Implement the function below using np.random.multivariate_normal to generate random samples from an arbitrary multidimensional normal distribution, for a specified random seed:

def generate_normal(mu, C, n, seed=123):
    """Generate random samples from a normal distribution.
    
    Parameters
    ----------
    mu : array
        1D array of mean values of length N.
    C : array
        2D array of covariances of shape (N, N). Must be a positive-definite matrix.
    n : int
        Number of random samples to generate.
    seed : int
        Random number seed to use.
        
    Returns
    -------
    array
        2D array of shape (n, N) where each row is a random N-dimensional sample.
    """
    assert len(mu.shape) == 1, 'mu must be 1D.'
    assert C.shape == (len(mu), len(mu)), 'C must be N x N.'
    assert np.all(np.linalg.eigvals(C) > 0), 'C must be positive definite.'

    # YOUR CODE HERE
    raise NotImplementedError()
# A correct solution should pass these tests.
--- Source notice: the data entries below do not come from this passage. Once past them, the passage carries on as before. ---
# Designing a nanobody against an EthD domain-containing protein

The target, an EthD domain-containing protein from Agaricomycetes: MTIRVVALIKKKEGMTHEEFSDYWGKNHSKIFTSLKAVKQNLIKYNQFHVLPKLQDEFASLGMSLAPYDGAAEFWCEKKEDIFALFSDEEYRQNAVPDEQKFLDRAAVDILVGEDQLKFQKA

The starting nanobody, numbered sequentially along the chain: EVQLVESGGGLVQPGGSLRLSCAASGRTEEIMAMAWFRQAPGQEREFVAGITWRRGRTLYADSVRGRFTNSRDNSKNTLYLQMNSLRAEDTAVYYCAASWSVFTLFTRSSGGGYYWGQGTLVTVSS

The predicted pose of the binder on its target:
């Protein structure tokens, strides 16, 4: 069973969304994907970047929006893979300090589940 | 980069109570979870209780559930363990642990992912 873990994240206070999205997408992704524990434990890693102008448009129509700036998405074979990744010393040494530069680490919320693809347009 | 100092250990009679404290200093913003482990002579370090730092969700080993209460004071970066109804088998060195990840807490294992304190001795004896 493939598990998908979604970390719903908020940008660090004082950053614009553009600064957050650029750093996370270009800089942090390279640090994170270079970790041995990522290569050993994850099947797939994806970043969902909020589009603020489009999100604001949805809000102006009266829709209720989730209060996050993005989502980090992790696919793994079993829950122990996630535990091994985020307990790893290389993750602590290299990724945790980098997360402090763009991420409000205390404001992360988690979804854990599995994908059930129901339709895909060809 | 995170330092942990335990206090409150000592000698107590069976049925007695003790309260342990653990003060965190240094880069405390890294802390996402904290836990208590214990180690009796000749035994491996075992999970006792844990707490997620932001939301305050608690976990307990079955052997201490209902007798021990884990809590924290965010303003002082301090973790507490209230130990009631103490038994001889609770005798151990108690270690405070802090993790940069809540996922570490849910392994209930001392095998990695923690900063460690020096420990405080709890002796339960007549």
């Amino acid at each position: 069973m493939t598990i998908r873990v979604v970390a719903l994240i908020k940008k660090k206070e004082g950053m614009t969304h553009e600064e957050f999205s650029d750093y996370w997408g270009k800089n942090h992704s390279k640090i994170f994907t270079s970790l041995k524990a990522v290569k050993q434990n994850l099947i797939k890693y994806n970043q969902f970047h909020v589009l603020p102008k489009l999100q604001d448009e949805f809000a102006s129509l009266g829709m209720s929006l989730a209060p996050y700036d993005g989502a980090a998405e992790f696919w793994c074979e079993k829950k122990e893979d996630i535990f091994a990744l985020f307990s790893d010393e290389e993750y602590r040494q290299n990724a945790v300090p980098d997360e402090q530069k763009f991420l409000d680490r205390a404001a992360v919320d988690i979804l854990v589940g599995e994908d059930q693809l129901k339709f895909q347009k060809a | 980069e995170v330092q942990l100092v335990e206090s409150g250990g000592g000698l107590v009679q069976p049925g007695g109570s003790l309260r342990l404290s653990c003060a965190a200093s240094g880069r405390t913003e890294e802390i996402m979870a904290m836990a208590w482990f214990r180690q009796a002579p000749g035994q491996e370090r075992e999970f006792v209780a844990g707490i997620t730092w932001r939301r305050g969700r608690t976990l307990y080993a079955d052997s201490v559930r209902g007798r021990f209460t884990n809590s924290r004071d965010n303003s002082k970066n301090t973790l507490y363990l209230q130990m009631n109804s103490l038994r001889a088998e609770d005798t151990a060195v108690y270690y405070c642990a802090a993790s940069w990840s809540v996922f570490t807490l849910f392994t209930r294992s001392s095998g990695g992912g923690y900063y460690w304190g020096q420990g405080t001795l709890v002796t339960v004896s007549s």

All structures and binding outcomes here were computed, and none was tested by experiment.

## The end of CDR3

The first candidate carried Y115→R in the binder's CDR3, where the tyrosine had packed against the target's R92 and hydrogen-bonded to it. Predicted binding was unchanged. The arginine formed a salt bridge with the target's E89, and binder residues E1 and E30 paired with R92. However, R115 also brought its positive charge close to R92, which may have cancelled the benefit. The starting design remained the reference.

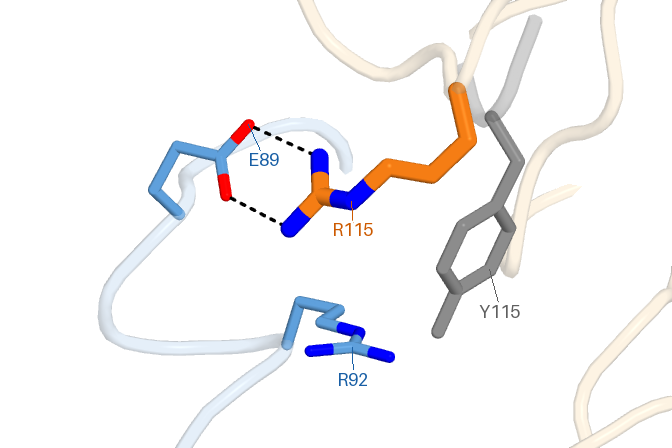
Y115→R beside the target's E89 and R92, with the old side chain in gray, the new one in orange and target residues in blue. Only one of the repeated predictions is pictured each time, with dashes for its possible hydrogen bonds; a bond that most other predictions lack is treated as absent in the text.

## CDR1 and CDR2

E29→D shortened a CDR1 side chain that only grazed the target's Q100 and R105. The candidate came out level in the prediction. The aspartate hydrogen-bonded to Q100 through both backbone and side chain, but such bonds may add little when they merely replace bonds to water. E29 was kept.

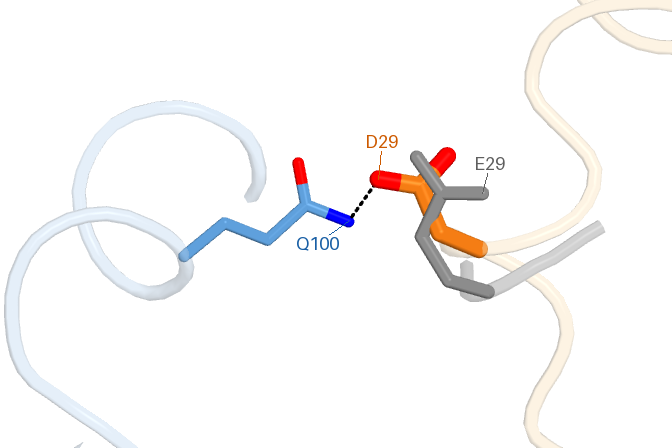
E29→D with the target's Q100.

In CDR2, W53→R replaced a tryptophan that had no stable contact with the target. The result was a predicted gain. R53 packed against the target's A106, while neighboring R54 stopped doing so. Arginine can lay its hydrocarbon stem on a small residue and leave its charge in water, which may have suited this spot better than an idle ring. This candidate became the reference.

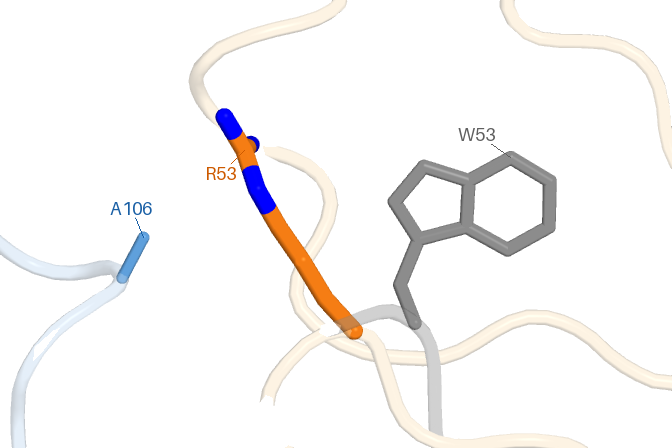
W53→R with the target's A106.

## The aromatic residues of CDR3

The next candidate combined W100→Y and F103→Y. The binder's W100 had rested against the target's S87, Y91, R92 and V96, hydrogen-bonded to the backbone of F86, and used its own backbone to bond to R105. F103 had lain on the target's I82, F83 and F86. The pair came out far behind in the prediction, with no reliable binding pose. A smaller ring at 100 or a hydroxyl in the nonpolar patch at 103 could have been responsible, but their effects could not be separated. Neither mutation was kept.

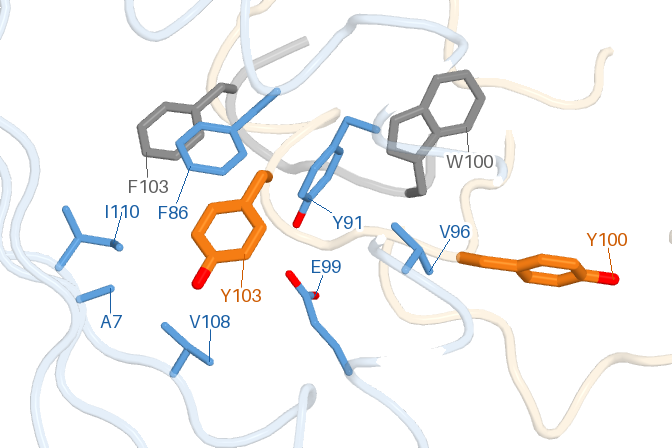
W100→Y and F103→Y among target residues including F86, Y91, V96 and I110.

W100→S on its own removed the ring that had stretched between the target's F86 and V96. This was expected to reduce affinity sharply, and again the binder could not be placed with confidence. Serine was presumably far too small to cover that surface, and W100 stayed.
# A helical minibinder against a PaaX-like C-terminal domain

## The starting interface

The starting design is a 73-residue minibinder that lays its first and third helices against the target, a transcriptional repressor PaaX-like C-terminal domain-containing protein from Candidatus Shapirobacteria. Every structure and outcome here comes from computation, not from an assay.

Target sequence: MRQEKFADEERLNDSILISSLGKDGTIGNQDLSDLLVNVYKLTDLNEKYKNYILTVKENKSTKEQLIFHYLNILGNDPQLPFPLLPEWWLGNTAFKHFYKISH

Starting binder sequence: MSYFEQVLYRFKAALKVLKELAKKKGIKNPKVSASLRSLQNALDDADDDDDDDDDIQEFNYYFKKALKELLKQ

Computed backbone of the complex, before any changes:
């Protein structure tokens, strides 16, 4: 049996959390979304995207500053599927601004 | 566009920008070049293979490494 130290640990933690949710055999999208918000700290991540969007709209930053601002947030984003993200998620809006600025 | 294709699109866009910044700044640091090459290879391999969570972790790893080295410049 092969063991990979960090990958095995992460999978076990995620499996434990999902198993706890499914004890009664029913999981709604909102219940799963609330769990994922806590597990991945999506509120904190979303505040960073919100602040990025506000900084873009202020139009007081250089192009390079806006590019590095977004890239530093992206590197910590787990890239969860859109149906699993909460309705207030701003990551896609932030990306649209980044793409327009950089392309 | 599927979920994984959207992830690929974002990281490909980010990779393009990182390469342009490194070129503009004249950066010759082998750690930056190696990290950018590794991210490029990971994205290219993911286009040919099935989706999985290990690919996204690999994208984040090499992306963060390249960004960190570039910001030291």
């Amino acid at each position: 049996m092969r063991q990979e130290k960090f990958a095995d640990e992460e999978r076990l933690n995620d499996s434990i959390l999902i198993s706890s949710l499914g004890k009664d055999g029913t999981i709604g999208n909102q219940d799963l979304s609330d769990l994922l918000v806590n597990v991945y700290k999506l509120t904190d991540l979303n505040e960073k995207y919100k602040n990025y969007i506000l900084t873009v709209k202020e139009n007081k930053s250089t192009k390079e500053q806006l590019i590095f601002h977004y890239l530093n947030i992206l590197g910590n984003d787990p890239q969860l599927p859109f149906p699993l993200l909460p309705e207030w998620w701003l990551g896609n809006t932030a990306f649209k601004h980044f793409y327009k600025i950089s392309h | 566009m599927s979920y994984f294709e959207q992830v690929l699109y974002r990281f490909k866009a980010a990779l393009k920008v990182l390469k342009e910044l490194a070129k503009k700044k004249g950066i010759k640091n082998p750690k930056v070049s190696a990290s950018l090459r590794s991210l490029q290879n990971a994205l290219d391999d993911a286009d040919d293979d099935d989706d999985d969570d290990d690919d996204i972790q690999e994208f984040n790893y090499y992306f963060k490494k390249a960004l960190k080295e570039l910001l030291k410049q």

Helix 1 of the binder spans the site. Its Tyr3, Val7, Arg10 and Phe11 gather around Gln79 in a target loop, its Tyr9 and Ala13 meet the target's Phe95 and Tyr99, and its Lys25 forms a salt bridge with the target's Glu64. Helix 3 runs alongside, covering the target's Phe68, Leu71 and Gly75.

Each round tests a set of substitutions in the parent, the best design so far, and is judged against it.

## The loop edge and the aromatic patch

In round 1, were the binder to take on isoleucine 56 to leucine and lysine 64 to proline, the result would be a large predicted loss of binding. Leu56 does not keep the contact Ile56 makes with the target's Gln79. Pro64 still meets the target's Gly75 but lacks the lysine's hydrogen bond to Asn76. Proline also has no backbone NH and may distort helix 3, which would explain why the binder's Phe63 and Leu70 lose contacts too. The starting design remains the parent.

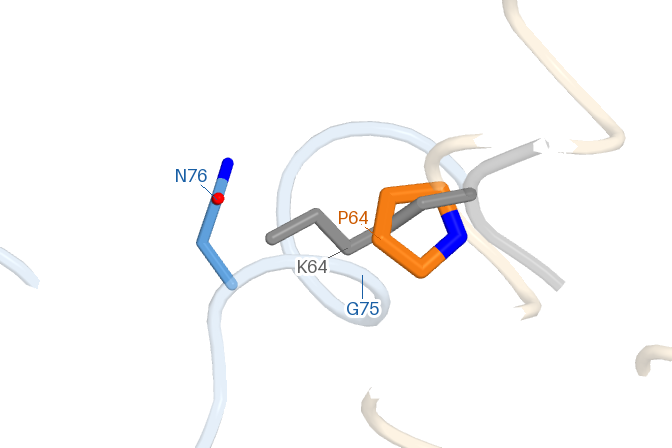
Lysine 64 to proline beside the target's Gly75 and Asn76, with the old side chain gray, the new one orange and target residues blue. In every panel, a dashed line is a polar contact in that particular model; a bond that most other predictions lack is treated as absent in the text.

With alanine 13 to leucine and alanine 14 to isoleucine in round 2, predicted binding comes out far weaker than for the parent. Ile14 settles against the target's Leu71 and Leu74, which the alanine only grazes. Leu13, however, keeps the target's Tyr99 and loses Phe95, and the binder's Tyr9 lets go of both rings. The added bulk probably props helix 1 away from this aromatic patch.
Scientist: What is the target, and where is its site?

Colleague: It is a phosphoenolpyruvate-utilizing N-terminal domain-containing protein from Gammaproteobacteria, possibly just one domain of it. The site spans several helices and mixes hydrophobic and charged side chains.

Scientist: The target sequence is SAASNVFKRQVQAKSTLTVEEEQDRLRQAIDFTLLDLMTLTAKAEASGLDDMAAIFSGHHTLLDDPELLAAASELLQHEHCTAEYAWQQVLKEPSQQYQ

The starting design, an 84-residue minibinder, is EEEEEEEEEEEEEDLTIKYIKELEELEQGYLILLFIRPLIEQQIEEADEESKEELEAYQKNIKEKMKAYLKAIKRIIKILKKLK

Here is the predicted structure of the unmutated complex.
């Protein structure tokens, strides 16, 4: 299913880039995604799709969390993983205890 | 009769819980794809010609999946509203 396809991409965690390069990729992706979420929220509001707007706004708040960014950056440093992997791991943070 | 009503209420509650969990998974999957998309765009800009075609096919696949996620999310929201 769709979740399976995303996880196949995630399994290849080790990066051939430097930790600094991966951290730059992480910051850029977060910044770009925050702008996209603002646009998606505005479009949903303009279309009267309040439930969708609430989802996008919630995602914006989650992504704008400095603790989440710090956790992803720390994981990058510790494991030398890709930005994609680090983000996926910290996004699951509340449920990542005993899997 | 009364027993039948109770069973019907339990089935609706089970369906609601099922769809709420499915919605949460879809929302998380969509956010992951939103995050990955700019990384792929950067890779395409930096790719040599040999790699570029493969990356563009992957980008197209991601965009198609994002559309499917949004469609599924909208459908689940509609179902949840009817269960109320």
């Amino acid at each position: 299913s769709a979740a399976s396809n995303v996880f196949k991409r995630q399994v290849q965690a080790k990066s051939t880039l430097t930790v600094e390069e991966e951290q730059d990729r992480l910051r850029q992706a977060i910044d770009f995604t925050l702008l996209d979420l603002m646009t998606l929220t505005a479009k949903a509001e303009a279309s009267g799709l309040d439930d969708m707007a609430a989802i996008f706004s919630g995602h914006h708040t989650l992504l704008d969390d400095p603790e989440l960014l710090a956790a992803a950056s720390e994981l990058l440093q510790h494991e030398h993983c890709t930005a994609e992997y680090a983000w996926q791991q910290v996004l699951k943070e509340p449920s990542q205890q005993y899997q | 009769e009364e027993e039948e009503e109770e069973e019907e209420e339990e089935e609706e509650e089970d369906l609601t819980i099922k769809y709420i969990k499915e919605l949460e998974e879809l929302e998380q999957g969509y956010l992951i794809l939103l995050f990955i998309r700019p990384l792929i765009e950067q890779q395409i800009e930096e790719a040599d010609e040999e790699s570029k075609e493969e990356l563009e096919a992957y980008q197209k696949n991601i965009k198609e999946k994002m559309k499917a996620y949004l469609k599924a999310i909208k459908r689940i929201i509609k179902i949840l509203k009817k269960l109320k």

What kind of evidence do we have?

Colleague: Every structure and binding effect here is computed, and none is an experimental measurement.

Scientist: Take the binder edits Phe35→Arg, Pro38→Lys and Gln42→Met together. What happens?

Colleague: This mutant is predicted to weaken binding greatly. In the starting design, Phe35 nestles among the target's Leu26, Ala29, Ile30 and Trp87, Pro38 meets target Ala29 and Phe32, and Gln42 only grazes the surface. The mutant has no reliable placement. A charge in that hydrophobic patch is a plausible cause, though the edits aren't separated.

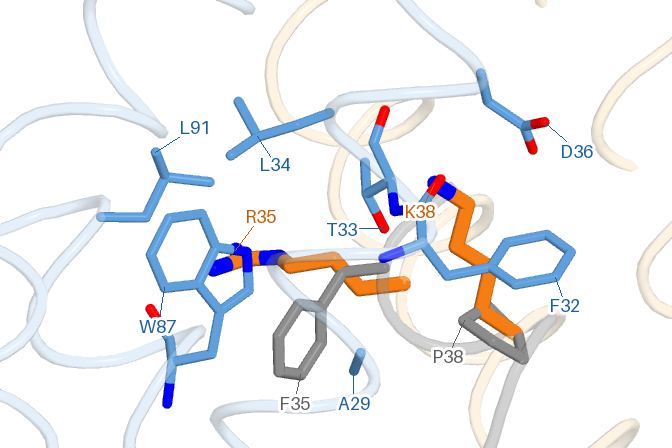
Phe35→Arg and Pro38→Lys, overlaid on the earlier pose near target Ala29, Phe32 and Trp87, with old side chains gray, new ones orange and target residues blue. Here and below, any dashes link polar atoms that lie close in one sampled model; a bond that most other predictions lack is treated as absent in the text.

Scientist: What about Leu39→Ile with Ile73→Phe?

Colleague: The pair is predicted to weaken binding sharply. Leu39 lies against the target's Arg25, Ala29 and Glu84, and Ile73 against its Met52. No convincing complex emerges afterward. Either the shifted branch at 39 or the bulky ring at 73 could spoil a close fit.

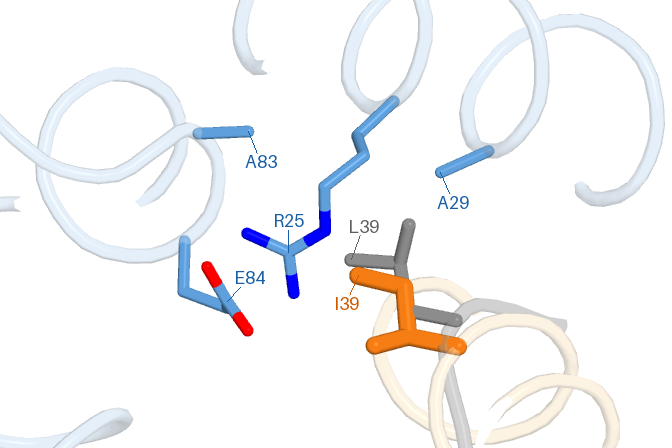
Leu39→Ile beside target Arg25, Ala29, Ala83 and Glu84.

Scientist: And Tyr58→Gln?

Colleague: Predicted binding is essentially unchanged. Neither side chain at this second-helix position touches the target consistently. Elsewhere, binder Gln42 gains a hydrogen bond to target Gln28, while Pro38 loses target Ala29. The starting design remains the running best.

mu = np.array([-1., 0., +1.])
C = np.identity(3)
C[0, 1] = C[1, 0] = -0.9
Xa = generate_normal(mu, C, n=500, seed=1)
Xb = generate_normal(mu, C, n=500, seed=1)
Xc = generate_normal(mu, C, n=500, seed=2)
assert np.array_equal(Xa, Xb)
assert not np.array_equal(Xb, Xc)
X = generate_normal(mu, C, n=2000, seed=3)
assert np.allclose(np.mean(X, axis=0), mu, rtol=0.001, atol=0.1)
assert np.allclose(np.cov(X, rowvar=False), C, rtol=0.001, atol=0.1)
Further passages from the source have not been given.